BEGIN EXTRACTED ENTRIES

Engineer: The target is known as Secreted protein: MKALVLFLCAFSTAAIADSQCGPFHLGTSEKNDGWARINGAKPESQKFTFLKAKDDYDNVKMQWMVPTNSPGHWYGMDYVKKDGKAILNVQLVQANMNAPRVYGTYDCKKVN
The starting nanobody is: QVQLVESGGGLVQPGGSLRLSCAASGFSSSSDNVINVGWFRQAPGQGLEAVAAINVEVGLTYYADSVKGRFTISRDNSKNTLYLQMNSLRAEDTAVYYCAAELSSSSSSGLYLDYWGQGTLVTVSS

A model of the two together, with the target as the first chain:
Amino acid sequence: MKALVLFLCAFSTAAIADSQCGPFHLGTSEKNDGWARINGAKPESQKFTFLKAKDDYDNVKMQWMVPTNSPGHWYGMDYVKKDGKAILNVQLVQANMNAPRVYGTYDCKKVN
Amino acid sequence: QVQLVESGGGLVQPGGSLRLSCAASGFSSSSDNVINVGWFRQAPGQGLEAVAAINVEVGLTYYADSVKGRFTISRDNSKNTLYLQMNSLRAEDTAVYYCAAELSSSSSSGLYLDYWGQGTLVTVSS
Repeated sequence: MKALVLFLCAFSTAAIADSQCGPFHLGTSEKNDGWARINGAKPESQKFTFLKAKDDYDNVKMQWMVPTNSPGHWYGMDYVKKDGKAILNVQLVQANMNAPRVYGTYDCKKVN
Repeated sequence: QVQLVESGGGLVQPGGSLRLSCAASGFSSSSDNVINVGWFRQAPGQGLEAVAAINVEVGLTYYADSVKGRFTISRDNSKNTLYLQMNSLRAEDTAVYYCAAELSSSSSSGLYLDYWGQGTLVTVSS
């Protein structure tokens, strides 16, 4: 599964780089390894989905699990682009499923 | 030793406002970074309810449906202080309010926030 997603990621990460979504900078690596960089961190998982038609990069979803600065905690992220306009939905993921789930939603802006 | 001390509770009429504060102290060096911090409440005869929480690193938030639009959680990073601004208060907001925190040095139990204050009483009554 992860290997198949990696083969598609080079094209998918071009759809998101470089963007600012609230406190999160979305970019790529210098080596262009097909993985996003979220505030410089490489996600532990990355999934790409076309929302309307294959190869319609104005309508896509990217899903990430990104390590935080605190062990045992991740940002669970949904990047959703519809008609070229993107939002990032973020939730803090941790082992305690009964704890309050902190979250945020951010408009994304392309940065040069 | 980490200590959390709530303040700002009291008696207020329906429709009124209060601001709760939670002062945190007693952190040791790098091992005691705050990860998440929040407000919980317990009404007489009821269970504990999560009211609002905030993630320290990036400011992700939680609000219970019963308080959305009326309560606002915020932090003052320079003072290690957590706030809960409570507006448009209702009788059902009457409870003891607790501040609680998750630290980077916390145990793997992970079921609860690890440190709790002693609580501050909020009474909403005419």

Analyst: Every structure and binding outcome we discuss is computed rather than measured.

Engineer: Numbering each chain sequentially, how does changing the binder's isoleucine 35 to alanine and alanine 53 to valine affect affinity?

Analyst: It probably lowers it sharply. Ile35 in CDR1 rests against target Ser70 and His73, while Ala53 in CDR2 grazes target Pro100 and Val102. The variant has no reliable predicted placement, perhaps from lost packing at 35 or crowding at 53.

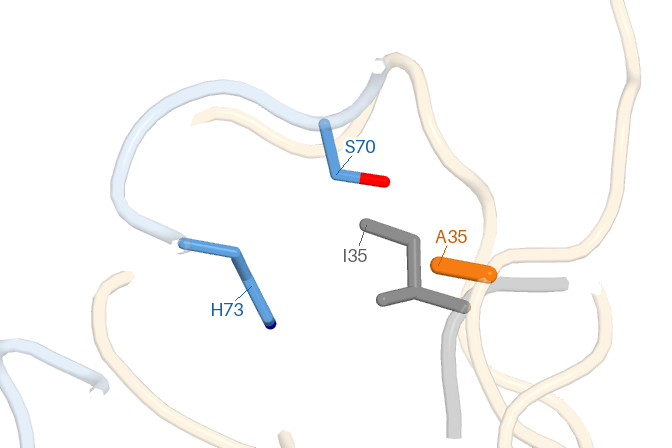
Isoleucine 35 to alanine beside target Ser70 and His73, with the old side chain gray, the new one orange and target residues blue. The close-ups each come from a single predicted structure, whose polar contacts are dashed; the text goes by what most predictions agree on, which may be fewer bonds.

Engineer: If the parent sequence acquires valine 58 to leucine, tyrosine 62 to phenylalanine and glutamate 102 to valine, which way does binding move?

END EXTRACTED ENTRIES

#### WHAT THIS TASK INVOLVES:
Filter the records for lines containing the word "Amino" and copy each one.

#### SOLUTION TO THIS EXERCISE:
Amino acid sequence: MKALVLFLCAFSTAAIADSQCGPFHLGTSEKNDGWARINGAKPESQKFTFLKAKDDYDNVKMQWMVPTNSPGHWYGMDYVKKDGKAILNVQLVQANMNAPRVYGTYDCKKVN
Amino acid sequence: QVQLVESGGGLVQPGGSLRLSCAASGFSSSSDNVINVGWFRQAPGQGLEAVAAINVEVGLTYYADSVKGRFTISRDNSKNTLYLQMNSLRAEDTAVYYCAAELSSSSSSGLYLDYWGQGTLVTVSS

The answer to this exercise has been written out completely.